Conséquence numéro deux, pénible pour Thales : « Dès lors que le tribunal retient la responsabilité pénale de la personne morale, on ne peut plus prétendre qu’elle ait subi un quelconque abus de ses biens sociaux, puisqu’elle est à l’origine même de l’utilisation illégale de ses fonds. Michel Josserand n’a donc pas fait "de mauvaise foi" une utilisation anormale des biens de la personne morale puisqu’il a, en l’occurence, utilisé les fonds de la société THEC dans l’esprit qui y prévalait à l’époque, esprit qui consistait à penser que tous les moyens étaient bons pour arriver aux fins recherchées ».
Conclusion, d’une grande sévérité : « La société THEC apparaît dans le présent dossier comme une société dont le "code éthique" ne parvient pas à masquer une réalité beaucoup plus terre à terre, qui peut se résumer par l’adage : « La fin justifie les moyens » ».
Elle est donc « condamnée à 600.000 euros d’amende », et « le tribunal prononce à son encontre l’exlusion des marchés publics pour une durée de deux ans ».
THEC, où l’on ne s’attendait certainement pas, en portant plainte au mois de mars 2005, à un tel retour de bâton, vient de faire appel de ce jugement.
Michel Josserand, pour sa part, aimerait savoir où en est l’instruction, à Paris, des faits qu’il a signalés il y a plus de trois ans au parquet de Nice…
À lire ou relire sur Bakchich.info
L’affaire du tramway de Nice
D’autre joyeusetés à propos de Thalès
[1] Monleau a reçu 30.500 euros le 5 avril 2002, sur un compte bancaire (joliment nommé « CARAVANE ») à Gibraltar, puis 29.000 euros le 10 juin suivant, toujours à Gibraltar, puis enfin 45.765 euros le 24 septembre 2003, sur un compte bancaire suisse du nom de « TEREVA ».

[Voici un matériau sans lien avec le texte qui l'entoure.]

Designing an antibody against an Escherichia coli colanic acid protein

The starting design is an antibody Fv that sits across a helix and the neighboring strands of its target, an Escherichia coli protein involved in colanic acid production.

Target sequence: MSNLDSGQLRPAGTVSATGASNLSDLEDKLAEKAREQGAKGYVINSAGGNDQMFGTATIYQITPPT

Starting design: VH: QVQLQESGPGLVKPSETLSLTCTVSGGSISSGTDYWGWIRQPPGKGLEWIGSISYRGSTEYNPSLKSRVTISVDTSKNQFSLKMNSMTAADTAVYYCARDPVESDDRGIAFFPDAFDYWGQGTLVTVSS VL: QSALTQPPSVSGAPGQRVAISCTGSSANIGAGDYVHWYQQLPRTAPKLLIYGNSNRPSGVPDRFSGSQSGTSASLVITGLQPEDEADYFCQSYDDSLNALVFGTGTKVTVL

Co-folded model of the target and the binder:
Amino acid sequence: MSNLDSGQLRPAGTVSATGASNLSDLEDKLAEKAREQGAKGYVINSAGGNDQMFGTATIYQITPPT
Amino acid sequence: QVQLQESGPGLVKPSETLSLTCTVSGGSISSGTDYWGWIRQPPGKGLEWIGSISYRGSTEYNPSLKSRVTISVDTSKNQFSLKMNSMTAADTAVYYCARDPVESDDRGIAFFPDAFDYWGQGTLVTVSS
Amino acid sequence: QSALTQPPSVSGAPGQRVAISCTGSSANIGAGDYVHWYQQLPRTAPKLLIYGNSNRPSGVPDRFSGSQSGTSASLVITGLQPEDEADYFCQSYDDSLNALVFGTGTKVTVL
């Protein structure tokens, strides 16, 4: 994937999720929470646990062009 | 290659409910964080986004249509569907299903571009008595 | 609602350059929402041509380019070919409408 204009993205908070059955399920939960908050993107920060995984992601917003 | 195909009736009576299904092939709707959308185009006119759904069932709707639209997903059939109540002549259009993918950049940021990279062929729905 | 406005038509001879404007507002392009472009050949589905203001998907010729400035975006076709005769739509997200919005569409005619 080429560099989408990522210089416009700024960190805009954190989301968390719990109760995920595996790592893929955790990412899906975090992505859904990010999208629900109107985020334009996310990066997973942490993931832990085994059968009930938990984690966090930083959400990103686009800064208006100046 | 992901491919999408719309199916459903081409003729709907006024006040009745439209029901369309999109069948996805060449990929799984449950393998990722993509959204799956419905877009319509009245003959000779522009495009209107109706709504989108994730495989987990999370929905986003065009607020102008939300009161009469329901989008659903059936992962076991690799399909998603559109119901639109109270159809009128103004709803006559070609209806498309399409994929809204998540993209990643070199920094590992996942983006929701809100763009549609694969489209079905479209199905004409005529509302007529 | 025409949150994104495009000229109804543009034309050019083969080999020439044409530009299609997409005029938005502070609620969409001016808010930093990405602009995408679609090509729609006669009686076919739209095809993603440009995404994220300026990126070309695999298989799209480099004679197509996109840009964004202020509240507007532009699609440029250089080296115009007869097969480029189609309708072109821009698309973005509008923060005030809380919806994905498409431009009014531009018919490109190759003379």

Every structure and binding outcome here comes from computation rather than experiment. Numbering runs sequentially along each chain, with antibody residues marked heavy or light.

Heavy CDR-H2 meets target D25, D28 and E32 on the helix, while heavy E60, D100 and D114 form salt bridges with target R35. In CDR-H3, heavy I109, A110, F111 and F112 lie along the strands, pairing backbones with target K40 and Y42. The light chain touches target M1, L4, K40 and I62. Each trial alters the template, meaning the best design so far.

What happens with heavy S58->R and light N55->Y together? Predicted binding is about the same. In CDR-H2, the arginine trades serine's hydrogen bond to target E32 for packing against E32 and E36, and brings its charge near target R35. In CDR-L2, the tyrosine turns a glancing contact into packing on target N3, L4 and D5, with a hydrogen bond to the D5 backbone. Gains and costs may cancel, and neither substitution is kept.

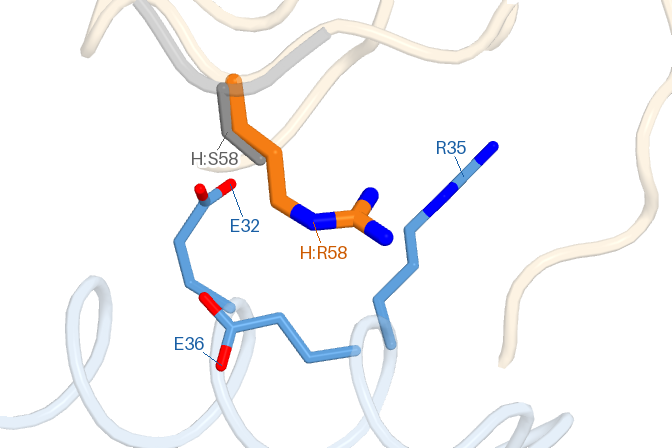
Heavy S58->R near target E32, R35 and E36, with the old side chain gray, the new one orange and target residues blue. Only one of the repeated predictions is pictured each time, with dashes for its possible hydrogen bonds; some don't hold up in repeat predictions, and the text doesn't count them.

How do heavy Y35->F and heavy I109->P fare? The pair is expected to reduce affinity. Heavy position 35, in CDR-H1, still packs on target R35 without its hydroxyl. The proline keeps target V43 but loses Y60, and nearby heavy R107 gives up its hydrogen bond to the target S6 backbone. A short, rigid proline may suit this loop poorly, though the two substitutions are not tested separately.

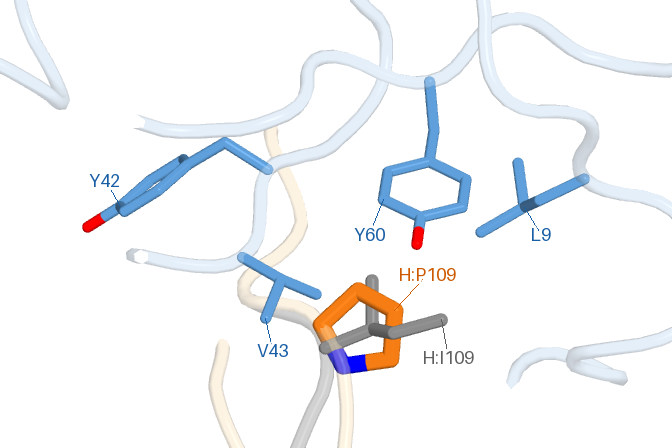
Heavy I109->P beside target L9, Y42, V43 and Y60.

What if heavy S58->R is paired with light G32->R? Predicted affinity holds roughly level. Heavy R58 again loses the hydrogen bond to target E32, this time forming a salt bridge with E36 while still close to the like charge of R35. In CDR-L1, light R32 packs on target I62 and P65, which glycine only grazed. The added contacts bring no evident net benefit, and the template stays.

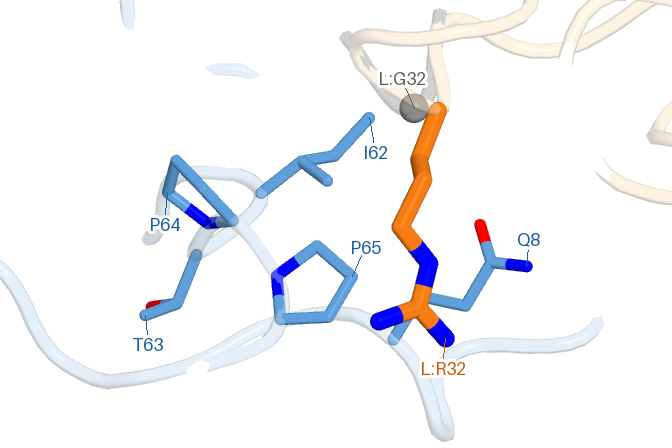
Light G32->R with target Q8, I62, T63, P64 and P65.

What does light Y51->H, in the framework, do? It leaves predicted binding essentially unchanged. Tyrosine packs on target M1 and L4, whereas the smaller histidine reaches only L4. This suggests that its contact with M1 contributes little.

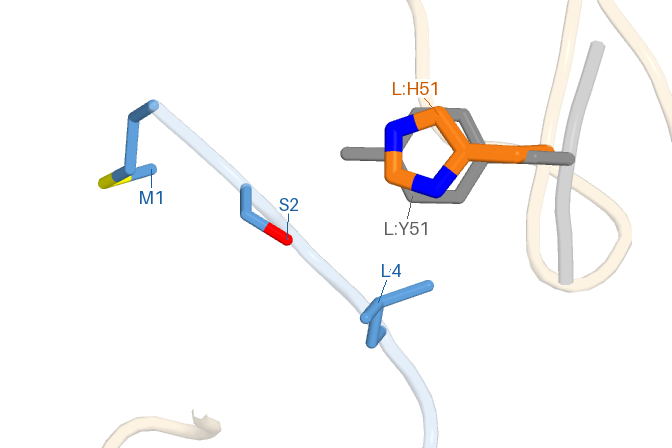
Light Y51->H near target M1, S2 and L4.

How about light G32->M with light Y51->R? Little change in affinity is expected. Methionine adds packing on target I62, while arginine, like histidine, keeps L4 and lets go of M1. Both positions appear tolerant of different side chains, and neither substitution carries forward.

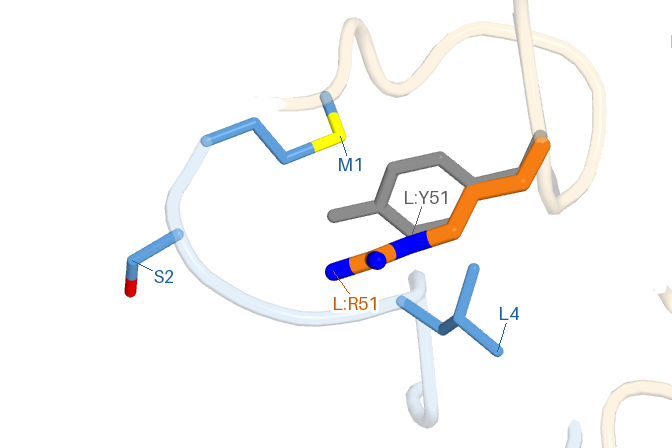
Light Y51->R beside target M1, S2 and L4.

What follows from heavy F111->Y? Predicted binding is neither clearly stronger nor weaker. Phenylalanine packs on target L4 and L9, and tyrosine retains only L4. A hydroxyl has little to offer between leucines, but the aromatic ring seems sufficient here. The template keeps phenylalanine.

[2] Il passera deux mois et demi en prison, avant d’être finalement élargi le 24 juin.
[3] Maîtrise d’oeuvre réalisation.
[4] Cela fait dire aux juges que : « La société THEC, du fait de son envergure, n’a donc aucune difficulté pour obtenir la collaboration de sous-traitants pour faire parvenir des commissions occultes à leurs destinataires », lesdits sous-traitants « percevant en guise de rémunération, 7 % (du montant de) ces opérations ».